Stored data entries

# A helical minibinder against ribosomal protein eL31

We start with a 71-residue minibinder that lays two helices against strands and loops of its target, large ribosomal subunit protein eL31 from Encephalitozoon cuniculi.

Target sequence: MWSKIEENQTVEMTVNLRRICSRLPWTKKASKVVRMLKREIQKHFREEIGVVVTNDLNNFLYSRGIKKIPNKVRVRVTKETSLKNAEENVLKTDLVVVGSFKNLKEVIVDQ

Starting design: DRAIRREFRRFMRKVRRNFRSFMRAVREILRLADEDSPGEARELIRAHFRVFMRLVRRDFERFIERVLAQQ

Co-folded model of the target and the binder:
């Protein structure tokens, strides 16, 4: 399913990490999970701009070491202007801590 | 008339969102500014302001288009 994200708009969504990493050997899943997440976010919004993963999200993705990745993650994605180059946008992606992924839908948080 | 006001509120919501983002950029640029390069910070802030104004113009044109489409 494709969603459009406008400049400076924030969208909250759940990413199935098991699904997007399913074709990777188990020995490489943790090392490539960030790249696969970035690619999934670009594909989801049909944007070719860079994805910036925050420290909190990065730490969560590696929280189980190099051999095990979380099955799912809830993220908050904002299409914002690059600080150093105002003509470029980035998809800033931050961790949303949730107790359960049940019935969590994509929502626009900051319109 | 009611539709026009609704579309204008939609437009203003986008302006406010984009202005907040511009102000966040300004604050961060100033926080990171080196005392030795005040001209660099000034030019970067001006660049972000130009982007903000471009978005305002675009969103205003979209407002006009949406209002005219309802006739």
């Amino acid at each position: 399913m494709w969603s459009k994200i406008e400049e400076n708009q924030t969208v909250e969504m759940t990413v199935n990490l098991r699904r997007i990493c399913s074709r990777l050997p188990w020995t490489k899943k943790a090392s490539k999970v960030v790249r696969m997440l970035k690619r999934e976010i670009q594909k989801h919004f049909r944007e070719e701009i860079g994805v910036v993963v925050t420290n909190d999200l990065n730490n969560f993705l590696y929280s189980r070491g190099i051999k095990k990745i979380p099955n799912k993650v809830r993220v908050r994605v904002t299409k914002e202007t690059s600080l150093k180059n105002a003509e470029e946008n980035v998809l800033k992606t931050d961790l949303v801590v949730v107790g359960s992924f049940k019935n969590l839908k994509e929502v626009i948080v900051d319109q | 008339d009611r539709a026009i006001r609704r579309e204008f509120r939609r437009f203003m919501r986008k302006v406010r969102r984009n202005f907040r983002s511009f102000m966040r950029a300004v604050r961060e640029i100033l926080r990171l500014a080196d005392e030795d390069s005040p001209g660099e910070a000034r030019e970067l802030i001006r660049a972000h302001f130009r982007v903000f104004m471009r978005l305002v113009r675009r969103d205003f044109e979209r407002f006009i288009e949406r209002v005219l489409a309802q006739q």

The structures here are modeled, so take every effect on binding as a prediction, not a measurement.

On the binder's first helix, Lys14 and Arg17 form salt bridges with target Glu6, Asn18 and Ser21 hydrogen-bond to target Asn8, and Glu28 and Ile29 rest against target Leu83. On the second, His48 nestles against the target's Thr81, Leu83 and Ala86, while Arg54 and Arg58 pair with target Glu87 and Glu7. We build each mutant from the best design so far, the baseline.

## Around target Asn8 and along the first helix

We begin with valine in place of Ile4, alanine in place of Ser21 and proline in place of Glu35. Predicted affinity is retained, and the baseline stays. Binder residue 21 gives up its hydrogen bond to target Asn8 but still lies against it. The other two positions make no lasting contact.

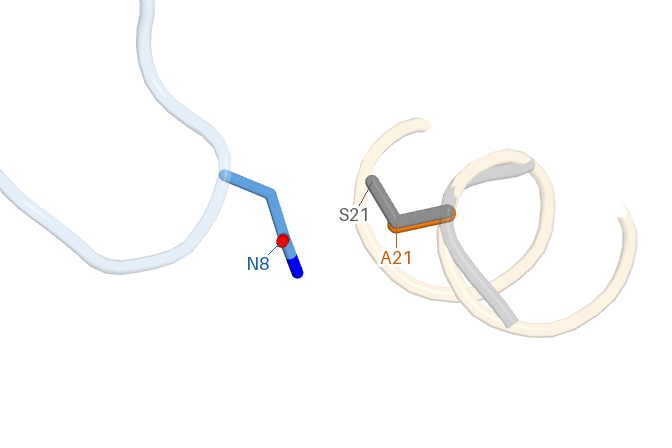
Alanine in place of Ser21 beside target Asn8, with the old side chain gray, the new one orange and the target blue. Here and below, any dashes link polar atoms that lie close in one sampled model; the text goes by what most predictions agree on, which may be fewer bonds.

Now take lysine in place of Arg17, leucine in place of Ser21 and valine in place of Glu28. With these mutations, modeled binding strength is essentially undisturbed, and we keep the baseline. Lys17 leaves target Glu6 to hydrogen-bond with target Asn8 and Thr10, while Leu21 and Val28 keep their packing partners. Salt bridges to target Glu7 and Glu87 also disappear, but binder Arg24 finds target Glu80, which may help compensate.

- Task prompt -
Give the entries above again exactly, minus their pictures.

- Answer below -
# A helical minibinder against ribosomal protein eL31

We start with a 71-residue minibinder that lays two helices against strands and loops of its target, large ribosomal subunit protein eL31 from Encephalitozoon cuniculi.

Target sequence: MWSKIEENQTVEMTVNLRRICSRLPWTKKASKVVRMLKREIQKHFREEIGVVVTNDLNNFLYSRGIKKIPNKVRVRVTKETSLKNAEENVLKTDLVVVGSFKNLKEVIVDQ

Starting design: DRAIRREFRRFMRKVRRNFRSFMRAVREILRLADEDSPGEARELIRAHFRVFMRLVRRDFERFIERVLAQQ

Co-folded model of the target and the binder:
């Protein structure tokens, strides 16, 4: 399913990490999970701009070491202007801590 | 008339969102500014302001288009 994200708009969504990493050997899943997440976010919004993963999200993705990745993650994605180059946008992606992924839908948080 | 006001509120919501983002950029640029390069910070802030104004113009044109489409 494709969603459009406008400049400076924030969208909250759940990413199935098991699904997007399913074709990777188990020995490489943790090392490539960030790249696969970035690619999934670009594909989801049909944007070719860079994805910036925050420290909190990065730490969560590696929280189980190099051999095990979380099955799912809830993220908050904002299409914002690059600080150093105002003509470029980035998809800033931050961790949303949730107790359960049940019935969590994509929502626009900051319109 | 009611539709026009609704579309204008939609437009203003986008302006406010984009202005907040511009102000966040300004604050961060100033926080990171080196005392030795005040001209660099000034030019970067001006660049972000130009982007903000471009978005305002675009969103205003979209407002006009949406209002005219309802006739």
């Amino acid at each position: 399913m494709w969603s459009k994200i406008e400049e400076n708009q924030t969208v909250e969504m759940t990413v199935n990490l098991r699904r997007i990493c399913s074709r990777l050997p188990w020995t490489k899943k943790a090392s490539k999970v960030v790249r696969m997440l970035k690619r999934e976010i670009q594909k989801h919004f049909r944007e070719e701009i860079g994805v910036v993963v925050t420290n909190d999200l990065n730490n969560f993705l590696y929280s189980r070491g190099i051999k095990k990745i979380p099955n799912k993650v809830r993220v908050r994605v904002t299409k914002e202007t690059s600080l150093k180059n105002a003509e470029e946008n980035v998809l800033k992606t931050d961790l949303v801590v949730v107790g359960s992924f049940k019935n969590l839908k994509e929502v626009i948080v900051d319109q | 008339d009611r539709a026009i006001r609704r579309e204008f509120r939609r437009f203003m919501r986008k302006v406010r969102r984009n202005f907040r983002s511009f102000m966040r950029a300004v604050r961060e640029i100033l926080r990171l500014a080196d005392e030795d390069s005040p001209g660099e910070a000034r030019e970067l802030i001006r660049a972000h302001f130009r982007v903000f104004m471009r978005l305002v113009r675009r969103d205003f044109e979209r407002f006009i288009e949406r209002v005219l489409a309802q006739q």

The structures here are modeled, so take every effect on binding as a prediction, not a measurement.

On the binder's first helix, Lys14 and Arg17 form salt bridges with target Glu6, Asn18 and Ser21 hydrogen-bond to target Asn8, and Glu28 and Ile29 rest against target Leu83. On the second, His48 nestles against the target's Thr81, Leu83 and Ala86, while Arg54 and Arg58 pair with target Glu87 and Glu7. We build each mutant from the best design so far, the baseline.

## Around target Asn8 and along the first helix

We begin with valine in place of Ile4, alanine in place of Ser21 and proline in place of Glu35. Predicted affinity is retained, and the baseline stays. Binder residue 21 gives up its hydrogen bond to target Asn8 but still lies against it. The other two positions make no lasting contact.

Alanine in place of Ser21 beside target Asn8, with the old side chain gray, the new one orange and the target blue. Here and below, any dashes link polar atoms that lie close in one sampled model; the text goes by what most predictions agree on, which may be fewer bonds.

Now take lysine in place of Arg17, leucine in place of Ser21 and valine in place of Glu28. With these mutations, modeled binding strength is essentially undisturbed, and we keep the baseline. Lys17 leaves target Glu6 to hydrogen-bond with target Asn8 and Thr10, while Leu21 and Val28 keep their packing partners. Salt bridges to target Glu7 and Glu87 also disappear, but binder Arg24 finds target Glu80, which may help compensate.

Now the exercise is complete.